The report also said the prospects of achieving the FY15 GDP growth target was hindered by a slowdown in Large Scale Manufacturing (LSM) and a below-target performance of Kharif crop.

The government envisaged GDP growth of 5.1pc for FY15.

With inflation rates on the decline as well, consumers are likely to be spending more as the value of the currency is likely to increase. By doing so, the economy too would be stimulated and revenues would be earned from the products being sold to consumers. With reducing inflation comes a higher demand and thus the economy too gets stirred into more production and manufacturing.

It is, however, important to note that while the reduction in oil prices have caused inflation to decline and produced an overall positive outlook, it does come with risks to future inflation as well. The speed and intensity with which the rate of inflation fell and continues to fall can lead to a great deal of consumption with consumers expecting the rate of inflation to continue to decline. Thus while the reduction in the prices of goods is to bring forth a great deal more spending from consumers, inflation can remain low as long as the aggregate demand and supply continue to remain in line.

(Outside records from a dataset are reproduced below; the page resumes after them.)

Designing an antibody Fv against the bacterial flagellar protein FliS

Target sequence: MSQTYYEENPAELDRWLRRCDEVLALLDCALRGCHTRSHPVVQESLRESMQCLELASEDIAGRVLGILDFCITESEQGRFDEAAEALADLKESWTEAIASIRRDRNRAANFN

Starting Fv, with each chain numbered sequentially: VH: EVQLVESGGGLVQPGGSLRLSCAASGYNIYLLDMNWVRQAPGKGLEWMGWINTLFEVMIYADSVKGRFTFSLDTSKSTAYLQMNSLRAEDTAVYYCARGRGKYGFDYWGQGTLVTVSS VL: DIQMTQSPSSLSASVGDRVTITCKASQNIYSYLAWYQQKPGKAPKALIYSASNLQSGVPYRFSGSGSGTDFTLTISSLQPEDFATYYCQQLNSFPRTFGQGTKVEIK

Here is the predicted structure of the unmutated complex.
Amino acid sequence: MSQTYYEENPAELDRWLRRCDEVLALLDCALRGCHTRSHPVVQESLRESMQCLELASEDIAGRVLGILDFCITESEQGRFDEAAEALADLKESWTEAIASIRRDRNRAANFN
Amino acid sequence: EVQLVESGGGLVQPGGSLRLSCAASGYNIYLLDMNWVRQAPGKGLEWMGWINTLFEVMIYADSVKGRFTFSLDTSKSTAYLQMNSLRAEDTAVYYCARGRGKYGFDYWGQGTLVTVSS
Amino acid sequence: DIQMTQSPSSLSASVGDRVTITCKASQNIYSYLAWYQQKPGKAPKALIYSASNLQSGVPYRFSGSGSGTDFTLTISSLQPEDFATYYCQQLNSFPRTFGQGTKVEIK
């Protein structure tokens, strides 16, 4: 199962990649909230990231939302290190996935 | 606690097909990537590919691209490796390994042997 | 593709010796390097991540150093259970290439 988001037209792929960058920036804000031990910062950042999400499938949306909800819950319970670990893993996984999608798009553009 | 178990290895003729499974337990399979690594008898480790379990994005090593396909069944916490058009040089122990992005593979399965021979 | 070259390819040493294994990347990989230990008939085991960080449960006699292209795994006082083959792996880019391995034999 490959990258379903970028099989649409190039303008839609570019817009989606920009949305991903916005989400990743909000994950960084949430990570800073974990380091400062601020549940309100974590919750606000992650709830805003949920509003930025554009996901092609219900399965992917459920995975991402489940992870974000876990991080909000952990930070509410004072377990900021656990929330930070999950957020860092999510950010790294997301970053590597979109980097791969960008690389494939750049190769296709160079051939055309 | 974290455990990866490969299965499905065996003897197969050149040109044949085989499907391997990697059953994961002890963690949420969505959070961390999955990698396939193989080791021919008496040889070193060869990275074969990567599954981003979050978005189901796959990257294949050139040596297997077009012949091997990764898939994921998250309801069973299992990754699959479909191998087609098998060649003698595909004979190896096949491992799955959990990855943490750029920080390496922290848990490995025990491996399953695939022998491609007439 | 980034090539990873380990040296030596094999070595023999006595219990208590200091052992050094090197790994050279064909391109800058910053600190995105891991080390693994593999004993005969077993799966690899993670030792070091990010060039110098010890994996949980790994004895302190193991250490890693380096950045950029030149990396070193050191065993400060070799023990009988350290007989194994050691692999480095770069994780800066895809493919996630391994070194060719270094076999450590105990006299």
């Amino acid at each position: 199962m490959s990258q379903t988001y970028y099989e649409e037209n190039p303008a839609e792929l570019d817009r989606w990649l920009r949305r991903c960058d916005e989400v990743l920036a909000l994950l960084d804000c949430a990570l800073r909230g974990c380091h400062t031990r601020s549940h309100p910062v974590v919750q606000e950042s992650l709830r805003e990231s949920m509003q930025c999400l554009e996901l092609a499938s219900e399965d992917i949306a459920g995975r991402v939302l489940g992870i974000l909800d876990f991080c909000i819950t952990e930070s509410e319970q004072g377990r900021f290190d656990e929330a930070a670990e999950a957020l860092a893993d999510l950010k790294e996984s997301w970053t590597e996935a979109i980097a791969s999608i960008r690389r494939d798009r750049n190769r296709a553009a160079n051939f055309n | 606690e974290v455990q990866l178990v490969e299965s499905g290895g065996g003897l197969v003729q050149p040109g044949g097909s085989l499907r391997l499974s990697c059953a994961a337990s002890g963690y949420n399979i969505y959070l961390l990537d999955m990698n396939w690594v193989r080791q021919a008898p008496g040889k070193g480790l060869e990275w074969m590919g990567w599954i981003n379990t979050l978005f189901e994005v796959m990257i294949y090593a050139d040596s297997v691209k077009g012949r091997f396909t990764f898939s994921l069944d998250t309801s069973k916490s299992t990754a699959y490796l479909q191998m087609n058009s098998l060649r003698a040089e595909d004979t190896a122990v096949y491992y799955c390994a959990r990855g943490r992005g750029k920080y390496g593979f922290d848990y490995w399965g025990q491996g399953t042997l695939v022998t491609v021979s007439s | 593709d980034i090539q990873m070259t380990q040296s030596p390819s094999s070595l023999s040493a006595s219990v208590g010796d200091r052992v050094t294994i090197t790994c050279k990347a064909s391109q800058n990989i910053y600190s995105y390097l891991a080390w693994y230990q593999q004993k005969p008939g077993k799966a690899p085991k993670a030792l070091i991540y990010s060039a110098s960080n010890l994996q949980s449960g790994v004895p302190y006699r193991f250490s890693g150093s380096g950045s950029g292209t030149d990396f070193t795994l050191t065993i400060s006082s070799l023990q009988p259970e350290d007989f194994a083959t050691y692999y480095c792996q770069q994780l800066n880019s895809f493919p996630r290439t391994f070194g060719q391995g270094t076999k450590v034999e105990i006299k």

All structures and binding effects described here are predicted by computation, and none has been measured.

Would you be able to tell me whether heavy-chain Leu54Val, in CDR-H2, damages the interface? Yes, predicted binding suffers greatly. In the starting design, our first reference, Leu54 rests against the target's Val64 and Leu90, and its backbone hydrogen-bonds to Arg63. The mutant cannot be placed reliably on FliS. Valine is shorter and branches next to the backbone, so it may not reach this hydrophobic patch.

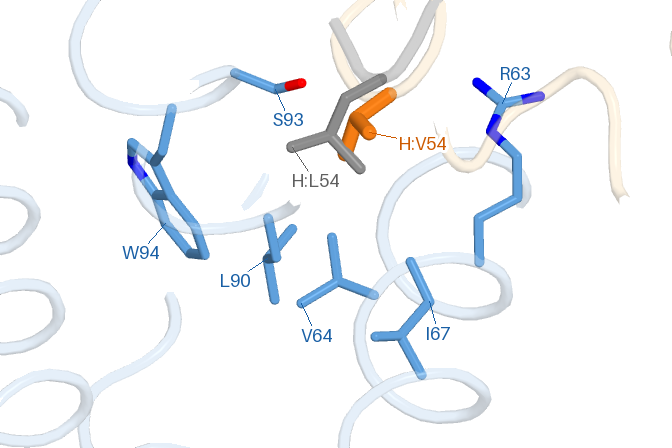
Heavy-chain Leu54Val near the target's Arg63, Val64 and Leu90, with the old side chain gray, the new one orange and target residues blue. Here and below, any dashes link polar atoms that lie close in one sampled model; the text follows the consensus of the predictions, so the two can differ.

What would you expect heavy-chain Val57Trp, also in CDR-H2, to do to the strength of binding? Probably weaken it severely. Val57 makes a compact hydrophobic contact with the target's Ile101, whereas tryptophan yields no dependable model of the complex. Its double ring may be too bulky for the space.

While on the one hand real disposable income of households will increase, it will also reduce the input cost for industries and this development may cause credit growth and deposit growth to spur directly only if economic agents can save additional income in banks which could lead to banks having greater amount of resources to lend out. It could, however, also indirectly lift credit demand, if householders were to increase their consumption and an improved profitability would allow businesses to borrow more to meet the additional demand.

Furthermore, the lower amount of government borrowing from the banking sector has had a role to play as well which has partly been owed to better fiscal consolidation efforts on the government’s part which has helped in keeping inflation under check in two ways. Firstly, it caused the money supply to shrink, which directly affected inflation and secondly, it anchored future inflationary expectations to impact the current inflation in the manner which was desired. Additionally, improved external financial of the fiscal gap also supported the stability of the exchange rate, which contributed towards easing the pressure on the domestic prices of imported products.

A reduction in the discount rate brings down the cost of bank borrowing for manufacturers, industries, business houses thus making goods and services cheaper which results in increased buying activity on behalf of the public thereby boosting trade and economic activity.

Thus if the discount rate is kept at 8.5% then there is quite positive chances of stable economic activity within the country and remaining at a steady pace This will in addition bring forth even more positive elements to the economy and cause the economy to perform well.